Stored items from a collection:
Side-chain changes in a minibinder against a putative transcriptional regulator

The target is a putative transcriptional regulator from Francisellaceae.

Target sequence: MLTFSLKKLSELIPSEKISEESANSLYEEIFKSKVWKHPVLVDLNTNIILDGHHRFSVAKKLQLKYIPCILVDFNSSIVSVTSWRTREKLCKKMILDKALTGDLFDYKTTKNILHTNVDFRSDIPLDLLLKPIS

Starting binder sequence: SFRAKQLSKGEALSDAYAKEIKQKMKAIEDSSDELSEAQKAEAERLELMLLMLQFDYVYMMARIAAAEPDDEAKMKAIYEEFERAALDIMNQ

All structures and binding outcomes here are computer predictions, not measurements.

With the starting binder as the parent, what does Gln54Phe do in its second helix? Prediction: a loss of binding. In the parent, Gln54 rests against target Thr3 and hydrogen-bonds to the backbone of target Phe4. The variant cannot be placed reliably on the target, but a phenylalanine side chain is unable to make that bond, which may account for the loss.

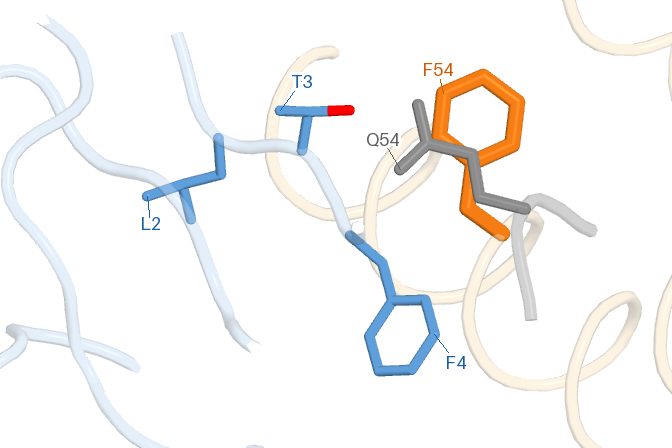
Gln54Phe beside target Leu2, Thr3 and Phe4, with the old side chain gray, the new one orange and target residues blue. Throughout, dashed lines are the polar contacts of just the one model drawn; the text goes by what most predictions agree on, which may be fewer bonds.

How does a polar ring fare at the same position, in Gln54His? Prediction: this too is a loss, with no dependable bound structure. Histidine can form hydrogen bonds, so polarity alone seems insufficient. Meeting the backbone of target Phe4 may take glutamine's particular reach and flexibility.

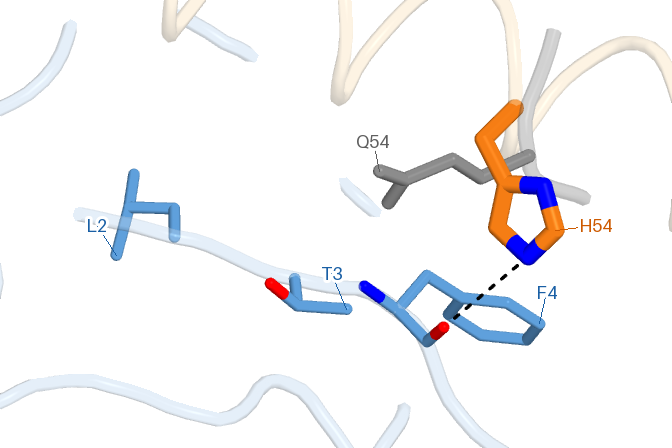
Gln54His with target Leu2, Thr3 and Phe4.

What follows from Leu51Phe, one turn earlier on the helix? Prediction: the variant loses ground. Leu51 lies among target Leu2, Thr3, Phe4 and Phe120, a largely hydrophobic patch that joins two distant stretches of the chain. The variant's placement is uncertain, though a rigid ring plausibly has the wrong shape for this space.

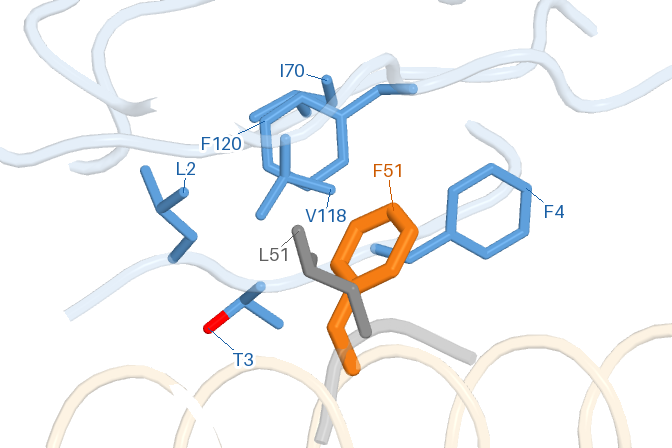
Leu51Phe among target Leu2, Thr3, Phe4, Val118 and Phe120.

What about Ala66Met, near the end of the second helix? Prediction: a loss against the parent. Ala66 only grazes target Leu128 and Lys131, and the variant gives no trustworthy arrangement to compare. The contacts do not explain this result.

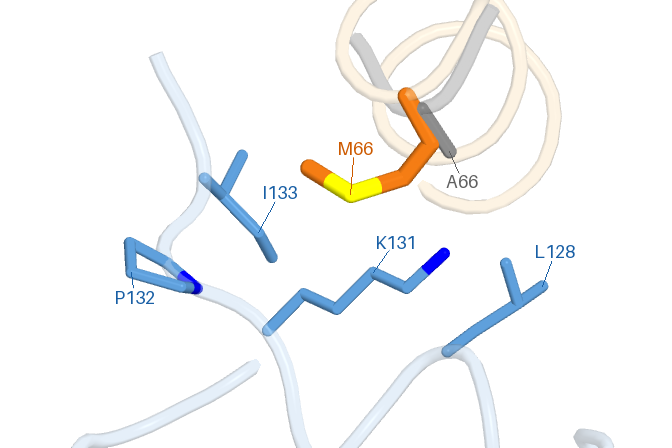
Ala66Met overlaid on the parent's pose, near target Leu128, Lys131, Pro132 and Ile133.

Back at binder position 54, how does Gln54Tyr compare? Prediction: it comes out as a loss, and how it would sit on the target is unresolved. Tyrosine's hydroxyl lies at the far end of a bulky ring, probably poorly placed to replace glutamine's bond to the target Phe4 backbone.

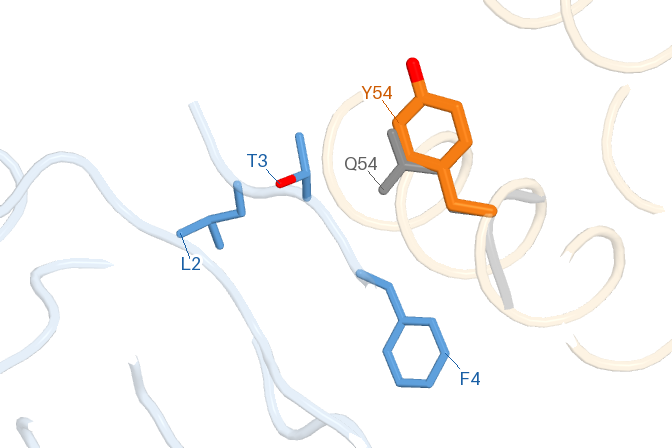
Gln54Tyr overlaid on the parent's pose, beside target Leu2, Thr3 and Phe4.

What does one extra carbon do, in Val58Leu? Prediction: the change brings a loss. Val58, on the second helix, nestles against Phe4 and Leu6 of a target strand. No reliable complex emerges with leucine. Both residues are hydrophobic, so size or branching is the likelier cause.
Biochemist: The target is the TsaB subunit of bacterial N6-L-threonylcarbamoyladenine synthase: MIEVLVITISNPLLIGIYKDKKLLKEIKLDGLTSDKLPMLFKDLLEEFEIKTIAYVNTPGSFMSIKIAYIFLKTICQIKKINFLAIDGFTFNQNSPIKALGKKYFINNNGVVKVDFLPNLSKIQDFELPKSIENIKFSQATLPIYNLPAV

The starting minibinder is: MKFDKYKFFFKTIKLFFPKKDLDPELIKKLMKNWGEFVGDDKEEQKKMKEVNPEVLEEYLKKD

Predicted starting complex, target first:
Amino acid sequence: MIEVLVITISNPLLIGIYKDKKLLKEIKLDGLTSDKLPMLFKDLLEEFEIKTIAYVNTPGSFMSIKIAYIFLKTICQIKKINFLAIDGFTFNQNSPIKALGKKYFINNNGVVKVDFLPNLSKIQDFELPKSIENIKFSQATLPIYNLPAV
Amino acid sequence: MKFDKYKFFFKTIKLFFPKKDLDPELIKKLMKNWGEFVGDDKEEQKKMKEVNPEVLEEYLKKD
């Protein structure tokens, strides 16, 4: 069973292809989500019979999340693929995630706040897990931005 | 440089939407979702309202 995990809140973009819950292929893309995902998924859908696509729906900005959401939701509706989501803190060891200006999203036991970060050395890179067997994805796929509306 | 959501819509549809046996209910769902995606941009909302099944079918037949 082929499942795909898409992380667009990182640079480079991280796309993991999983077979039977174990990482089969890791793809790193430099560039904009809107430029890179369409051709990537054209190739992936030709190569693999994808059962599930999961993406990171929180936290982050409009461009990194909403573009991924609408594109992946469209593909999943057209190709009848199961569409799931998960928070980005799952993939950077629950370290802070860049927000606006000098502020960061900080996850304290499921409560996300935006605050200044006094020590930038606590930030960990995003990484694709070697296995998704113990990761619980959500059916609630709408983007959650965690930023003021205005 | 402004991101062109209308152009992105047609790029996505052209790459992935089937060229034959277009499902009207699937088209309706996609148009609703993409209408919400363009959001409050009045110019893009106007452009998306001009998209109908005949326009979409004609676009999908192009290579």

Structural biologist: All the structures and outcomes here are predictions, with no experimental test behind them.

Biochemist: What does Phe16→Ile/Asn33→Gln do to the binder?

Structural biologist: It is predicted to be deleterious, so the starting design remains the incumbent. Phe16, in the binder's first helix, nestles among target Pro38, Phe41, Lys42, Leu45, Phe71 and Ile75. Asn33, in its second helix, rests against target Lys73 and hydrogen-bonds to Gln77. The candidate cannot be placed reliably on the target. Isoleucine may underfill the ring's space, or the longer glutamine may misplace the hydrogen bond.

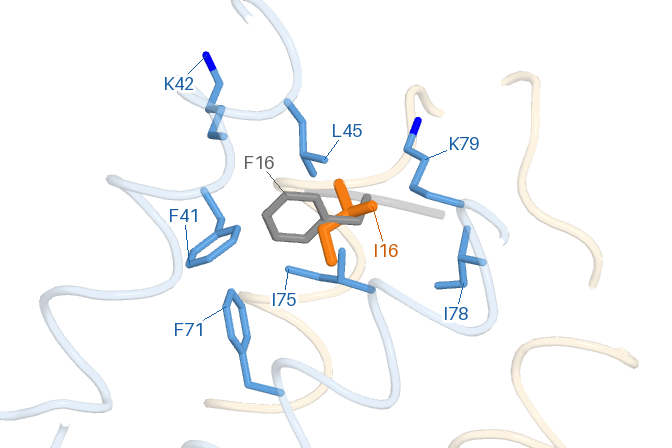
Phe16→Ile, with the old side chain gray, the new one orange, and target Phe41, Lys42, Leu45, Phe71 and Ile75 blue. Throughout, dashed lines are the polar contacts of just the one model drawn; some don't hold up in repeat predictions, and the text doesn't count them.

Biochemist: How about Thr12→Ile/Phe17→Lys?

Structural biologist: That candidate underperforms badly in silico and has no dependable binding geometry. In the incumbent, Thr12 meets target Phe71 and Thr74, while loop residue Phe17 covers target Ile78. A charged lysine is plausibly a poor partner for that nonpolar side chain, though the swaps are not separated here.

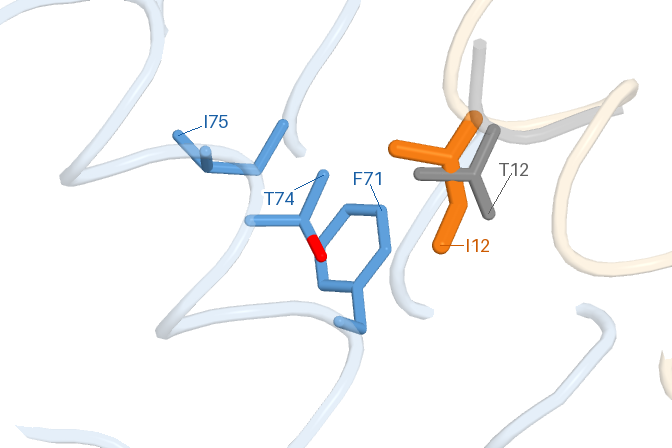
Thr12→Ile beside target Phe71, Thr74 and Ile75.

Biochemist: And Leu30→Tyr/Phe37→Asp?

EXERCISE INSTRUCTIONS: Lines from the entries that contain the string "Amino" are what must be copied.

RESULT OF THE EXERCISE:
Amino acid sequence: MIEVLVITISNPLLIGIYKDKKLLKEIKLDGLTSDKLPMLFKDLLEEFEIKTIAYVNTPGSFMSIKIAYIFLKTICQIKKINFLAIDGFTFNQNSPIKALGKKYFINNNGVVKVDFLPNLSKIQDFELPKSIENIKFSQATLPIYNLPAV
Amino acid sequence: MKFDKYKFFFKTIKLFFPKKDLDPELIKKLMKNWGEFVGDDKEEQKKMKEVNPEVLEEYLKKD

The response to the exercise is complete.